The opening act at a Man Man show is just as important as the main performance. Man Man has never failed selecting great openers (Yeasayer and Grandchildren are among them). This tour featured Brooklynite Xenia Rubinos, who plays the electric piano and has a monumental vocal range. She was joined onstage by drummer Marco Buccelli who could only be described as a mathematician in his attention to detailed beats. Xenia was supporting her recent release, Magic Trix, and lovingly told the audience this had been her first time in San Francisco.
After Xenia’s performance, Man Man walked onstage to a remix of Cher’s “Do You Believe.” This eventually morphed into the gentle horn intro of “Oni Swan”. “Born Tight” followed immediately afterward, making a lighter start to a typically chaotic performance. However, it took no time at all for Man Man to launch into “Hot Bat,” and then into a seldom-heard classic, “Zebra.”
A mosh-pit tentatively broke out no less than a few seconds into this song. People jumped up and down, fell over and launched themselves across the floor, but the audience didn’t miss a single lyric. Man Man pushed through their setlist with incredibly energy. Frontman Honus Honus guided the insanity and often interacted with his screaming fans. At one point, he placed his mic stand in the middle of the second row of people and sang to it as they held it for him. Even drummer and co-frontman PowPow was able to get the calculated reactions he wanted from the crowd. In a combination of skill and wit, he would stand on his own kit and signal the audience at different sing-along points of the songs. Accompanied by a backing of horns and synths, they belted out mostly new tracks. In addition to “Zebra,” they did indulge the audience with old and rare favorites including “Push The Eagles Stomach” and “Young Einstein on The Beach.” “Mister Jung Stuffed” continues to be a crowd pleaser. Though many of the old members have been replaced by new musicians, there is no doubt that Man Man understands its sound and knows how to take advantage of it in a live setting.

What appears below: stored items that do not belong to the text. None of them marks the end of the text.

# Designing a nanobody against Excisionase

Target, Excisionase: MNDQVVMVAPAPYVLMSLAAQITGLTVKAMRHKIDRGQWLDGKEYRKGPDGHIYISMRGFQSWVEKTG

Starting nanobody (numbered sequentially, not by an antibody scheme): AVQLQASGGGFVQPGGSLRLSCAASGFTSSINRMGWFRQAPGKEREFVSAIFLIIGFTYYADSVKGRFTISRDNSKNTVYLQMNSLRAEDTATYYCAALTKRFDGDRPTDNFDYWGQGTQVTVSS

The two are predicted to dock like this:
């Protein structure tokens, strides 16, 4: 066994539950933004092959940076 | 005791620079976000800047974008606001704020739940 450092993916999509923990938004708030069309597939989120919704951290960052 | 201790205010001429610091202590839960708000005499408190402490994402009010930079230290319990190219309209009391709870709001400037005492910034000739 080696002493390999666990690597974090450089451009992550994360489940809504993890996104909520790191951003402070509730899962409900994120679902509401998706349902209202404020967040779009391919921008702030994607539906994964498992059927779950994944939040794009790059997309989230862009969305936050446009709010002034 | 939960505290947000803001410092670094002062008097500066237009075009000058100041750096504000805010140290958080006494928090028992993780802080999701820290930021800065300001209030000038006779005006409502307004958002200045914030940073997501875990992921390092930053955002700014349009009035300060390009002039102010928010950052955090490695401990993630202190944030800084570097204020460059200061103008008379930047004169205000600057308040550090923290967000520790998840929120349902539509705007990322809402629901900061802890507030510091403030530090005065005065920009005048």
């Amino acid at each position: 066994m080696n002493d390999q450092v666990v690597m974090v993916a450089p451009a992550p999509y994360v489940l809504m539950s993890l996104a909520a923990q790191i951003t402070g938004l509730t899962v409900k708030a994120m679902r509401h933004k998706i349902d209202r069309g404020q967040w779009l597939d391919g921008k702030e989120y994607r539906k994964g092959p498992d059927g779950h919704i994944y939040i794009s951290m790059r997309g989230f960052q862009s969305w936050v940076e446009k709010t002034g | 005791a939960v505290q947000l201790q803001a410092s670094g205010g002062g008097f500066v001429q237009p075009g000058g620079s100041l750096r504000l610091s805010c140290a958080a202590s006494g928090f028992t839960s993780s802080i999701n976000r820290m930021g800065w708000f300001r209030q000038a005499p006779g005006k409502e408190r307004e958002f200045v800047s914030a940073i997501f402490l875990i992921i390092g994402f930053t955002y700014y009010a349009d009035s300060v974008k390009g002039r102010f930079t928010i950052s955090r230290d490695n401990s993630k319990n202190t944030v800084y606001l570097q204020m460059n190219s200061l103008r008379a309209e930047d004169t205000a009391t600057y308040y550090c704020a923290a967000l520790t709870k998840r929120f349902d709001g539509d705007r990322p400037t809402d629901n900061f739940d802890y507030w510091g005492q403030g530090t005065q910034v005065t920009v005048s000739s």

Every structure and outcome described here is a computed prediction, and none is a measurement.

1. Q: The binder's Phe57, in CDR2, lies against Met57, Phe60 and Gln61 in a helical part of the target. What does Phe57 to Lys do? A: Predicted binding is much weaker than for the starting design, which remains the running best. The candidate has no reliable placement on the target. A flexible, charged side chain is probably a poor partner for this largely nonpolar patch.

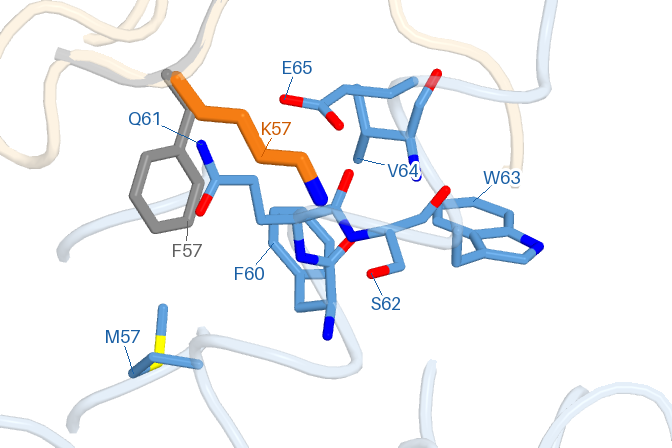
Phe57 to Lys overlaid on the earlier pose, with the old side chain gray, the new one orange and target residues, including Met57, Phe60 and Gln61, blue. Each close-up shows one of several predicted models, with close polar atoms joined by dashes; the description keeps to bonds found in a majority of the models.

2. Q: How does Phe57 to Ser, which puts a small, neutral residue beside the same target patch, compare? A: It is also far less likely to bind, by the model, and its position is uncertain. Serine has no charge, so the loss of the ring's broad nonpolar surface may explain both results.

Man Man took only a minute-long break after their set before being demanded back to the stage after a series of foot stomps, claps and an audience rendition of “We Will Rock You.” A quick three-song encore with two new tracks and a send-off with “Rabbit Habits” topped off the show.
Among the many other talented music acts out there, Man Man is one of the hardest working and most spirited. The musicians serve as an example for which live music standards should be held.